§ About this exercise:
Show, from the records below, all lines that contain the word "factor".

Data provided START

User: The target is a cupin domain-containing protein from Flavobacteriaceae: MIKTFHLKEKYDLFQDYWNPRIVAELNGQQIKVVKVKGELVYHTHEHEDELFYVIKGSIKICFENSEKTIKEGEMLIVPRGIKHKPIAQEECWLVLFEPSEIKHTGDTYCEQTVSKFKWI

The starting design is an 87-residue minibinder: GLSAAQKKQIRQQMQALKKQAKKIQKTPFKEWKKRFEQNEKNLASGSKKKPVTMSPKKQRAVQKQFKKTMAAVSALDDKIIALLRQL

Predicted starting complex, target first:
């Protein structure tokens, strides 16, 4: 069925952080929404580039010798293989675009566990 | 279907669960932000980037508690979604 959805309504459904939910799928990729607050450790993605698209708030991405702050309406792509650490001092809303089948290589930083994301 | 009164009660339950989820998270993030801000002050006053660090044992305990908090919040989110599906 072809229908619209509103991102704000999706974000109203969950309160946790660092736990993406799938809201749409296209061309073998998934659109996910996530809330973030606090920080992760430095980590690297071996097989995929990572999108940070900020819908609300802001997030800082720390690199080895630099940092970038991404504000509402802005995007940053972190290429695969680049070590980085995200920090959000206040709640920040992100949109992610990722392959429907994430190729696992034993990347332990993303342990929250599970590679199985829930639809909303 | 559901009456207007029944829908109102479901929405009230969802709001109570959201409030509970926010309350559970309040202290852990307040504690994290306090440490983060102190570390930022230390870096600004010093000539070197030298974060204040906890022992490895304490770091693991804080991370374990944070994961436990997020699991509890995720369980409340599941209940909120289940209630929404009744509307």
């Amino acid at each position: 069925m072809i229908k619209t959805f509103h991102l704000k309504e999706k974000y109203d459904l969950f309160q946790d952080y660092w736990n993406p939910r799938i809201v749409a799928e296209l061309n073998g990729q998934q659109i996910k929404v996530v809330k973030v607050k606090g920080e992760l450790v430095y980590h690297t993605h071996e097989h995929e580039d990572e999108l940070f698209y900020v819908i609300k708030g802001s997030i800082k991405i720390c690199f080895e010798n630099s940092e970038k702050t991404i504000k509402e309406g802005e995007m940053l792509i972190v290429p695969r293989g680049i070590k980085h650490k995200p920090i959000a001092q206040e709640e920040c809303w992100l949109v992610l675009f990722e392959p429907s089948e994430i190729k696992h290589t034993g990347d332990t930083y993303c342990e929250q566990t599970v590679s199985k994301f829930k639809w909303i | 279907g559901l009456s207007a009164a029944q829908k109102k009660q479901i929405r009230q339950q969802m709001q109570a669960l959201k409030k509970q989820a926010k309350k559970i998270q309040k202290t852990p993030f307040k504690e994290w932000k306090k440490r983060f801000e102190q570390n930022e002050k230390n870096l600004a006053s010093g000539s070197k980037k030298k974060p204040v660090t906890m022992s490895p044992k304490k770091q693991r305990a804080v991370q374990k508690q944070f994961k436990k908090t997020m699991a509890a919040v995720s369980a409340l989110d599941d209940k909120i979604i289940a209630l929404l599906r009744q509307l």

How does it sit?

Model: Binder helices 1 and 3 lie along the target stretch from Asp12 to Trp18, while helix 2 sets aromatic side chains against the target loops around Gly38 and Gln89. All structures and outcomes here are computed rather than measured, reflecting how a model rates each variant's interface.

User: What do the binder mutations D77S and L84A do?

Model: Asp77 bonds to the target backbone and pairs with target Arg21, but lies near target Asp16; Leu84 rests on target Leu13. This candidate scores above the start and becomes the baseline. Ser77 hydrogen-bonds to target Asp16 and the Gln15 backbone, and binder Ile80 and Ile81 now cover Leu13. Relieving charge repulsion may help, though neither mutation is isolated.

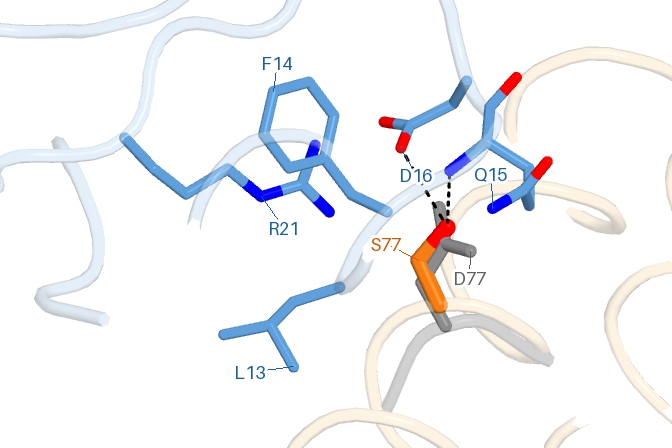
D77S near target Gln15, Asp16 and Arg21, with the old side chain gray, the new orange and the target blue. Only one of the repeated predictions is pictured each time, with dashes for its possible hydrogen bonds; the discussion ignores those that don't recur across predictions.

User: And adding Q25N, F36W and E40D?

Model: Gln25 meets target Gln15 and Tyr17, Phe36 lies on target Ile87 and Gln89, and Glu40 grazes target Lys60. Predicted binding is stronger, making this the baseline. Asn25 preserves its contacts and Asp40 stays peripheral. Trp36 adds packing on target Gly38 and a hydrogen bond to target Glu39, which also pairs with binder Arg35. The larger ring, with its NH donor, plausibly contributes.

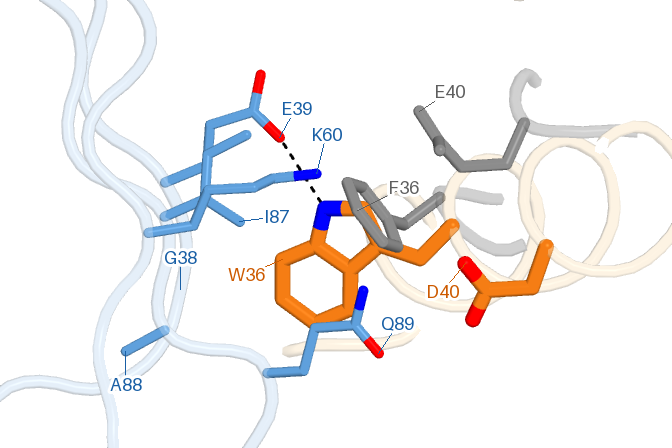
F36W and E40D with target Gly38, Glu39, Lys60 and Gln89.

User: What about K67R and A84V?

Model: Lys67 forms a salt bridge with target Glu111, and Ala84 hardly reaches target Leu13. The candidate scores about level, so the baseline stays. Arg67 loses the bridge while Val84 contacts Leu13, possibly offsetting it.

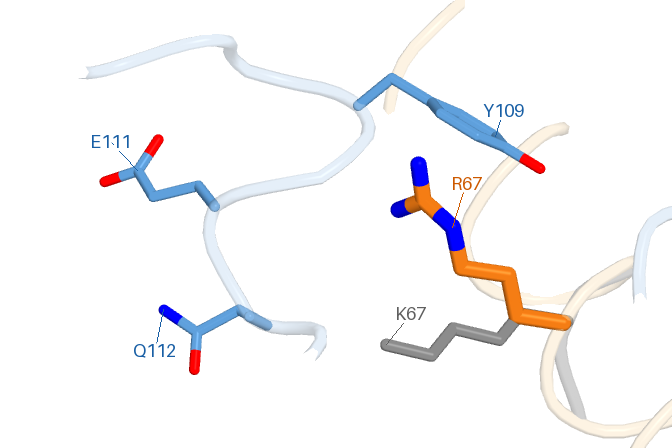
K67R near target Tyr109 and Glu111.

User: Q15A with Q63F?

Data provided END
Data provided START

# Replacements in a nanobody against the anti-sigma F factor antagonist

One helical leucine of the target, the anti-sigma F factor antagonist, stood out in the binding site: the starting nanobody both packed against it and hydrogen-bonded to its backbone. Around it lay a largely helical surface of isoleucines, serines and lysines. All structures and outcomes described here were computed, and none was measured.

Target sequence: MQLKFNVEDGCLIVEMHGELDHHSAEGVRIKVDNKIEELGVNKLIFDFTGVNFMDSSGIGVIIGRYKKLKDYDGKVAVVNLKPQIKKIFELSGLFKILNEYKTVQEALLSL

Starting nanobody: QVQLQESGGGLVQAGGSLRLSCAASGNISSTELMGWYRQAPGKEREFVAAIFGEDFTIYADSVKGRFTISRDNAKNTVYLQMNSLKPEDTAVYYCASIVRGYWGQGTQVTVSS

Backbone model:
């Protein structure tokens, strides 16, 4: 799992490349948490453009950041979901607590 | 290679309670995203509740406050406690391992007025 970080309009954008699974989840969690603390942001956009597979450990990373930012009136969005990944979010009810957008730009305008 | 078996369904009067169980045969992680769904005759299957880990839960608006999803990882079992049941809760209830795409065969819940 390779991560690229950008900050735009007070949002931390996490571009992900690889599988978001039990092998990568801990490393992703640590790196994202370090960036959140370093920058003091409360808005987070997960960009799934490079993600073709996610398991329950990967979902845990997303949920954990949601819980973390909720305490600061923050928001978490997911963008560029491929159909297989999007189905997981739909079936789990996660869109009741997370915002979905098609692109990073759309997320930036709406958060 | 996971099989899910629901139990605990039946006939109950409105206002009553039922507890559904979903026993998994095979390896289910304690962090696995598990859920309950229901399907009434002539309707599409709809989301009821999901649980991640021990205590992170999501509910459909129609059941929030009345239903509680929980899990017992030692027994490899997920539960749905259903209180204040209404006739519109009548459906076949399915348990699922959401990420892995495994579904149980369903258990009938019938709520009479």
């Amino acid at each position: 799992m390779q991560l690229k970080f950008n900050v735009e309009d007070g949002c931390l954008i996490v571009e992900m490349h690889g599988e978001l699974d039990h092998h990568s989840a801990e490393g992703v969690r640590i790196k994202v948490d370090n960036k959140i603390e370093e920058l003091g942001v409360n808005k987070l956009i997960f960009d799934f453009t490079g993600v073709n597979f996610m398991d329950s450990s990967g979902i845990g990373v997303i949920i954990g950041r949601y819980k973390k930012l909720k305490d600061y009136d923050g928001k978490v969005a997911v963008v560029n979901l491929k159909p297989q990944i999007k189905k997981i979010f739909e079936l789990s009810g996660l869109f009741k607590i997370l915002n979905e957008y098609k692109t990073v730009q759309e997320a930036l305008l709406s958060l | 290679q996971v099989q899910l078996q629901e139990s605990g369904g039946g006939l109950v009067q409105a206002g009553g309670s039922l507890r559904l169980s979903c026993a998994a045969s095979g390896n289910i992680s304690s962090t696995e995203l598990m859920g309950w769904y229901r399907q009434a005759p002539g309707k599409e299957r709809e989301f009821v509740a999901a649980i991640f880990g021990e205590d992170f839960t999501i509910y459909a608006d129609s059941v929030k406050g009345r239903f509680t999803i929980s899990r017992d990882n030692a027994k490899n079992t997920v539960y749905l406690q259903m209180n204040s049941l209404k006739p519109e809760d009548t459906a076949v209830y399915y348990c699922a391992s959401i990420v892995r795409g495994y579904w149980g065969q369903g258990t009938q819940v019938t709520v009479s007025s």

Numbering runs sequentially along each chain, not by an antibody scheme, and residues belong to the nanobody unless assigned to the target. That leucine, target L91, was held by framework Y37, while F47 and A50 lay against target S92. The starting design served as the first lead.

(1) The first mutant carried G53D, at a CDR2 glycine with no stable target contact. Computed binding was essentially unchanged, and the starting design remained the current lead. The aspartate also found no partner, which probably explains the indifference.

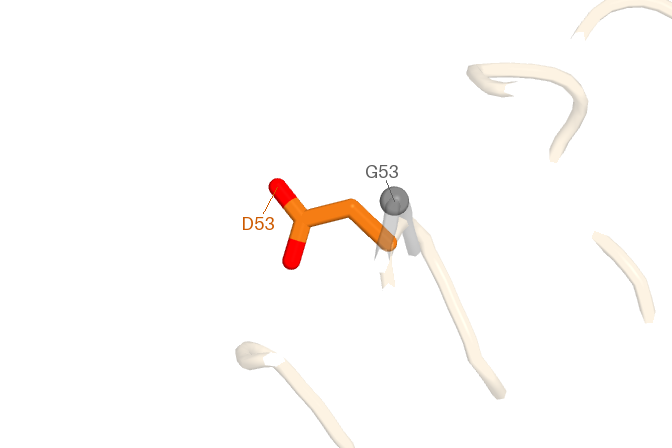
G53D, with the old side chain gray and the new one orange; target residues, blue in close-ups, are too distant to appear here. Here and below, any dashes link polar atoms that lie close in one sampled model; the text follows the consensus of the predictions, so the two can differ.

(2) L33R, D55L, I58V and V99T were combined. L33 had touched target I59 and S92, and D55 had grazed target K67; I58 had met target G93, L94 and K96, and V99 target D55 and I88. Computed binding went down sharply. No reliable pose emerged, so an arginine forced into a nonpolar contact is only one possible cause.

Data provided END

§ Response area:
# Replacements in a nanobody against the anti-sigma F factor antagonist
One helical leucine of the target, the anti-sigma F factor antagonist, stood out in the binding site: the starting nanobody both packed against it and hydrogen-bonded to its backbone. Around it lay a largely helical surface of isoleucines, serines and lysines. All structures and outcomes described here were computed, and none was measured.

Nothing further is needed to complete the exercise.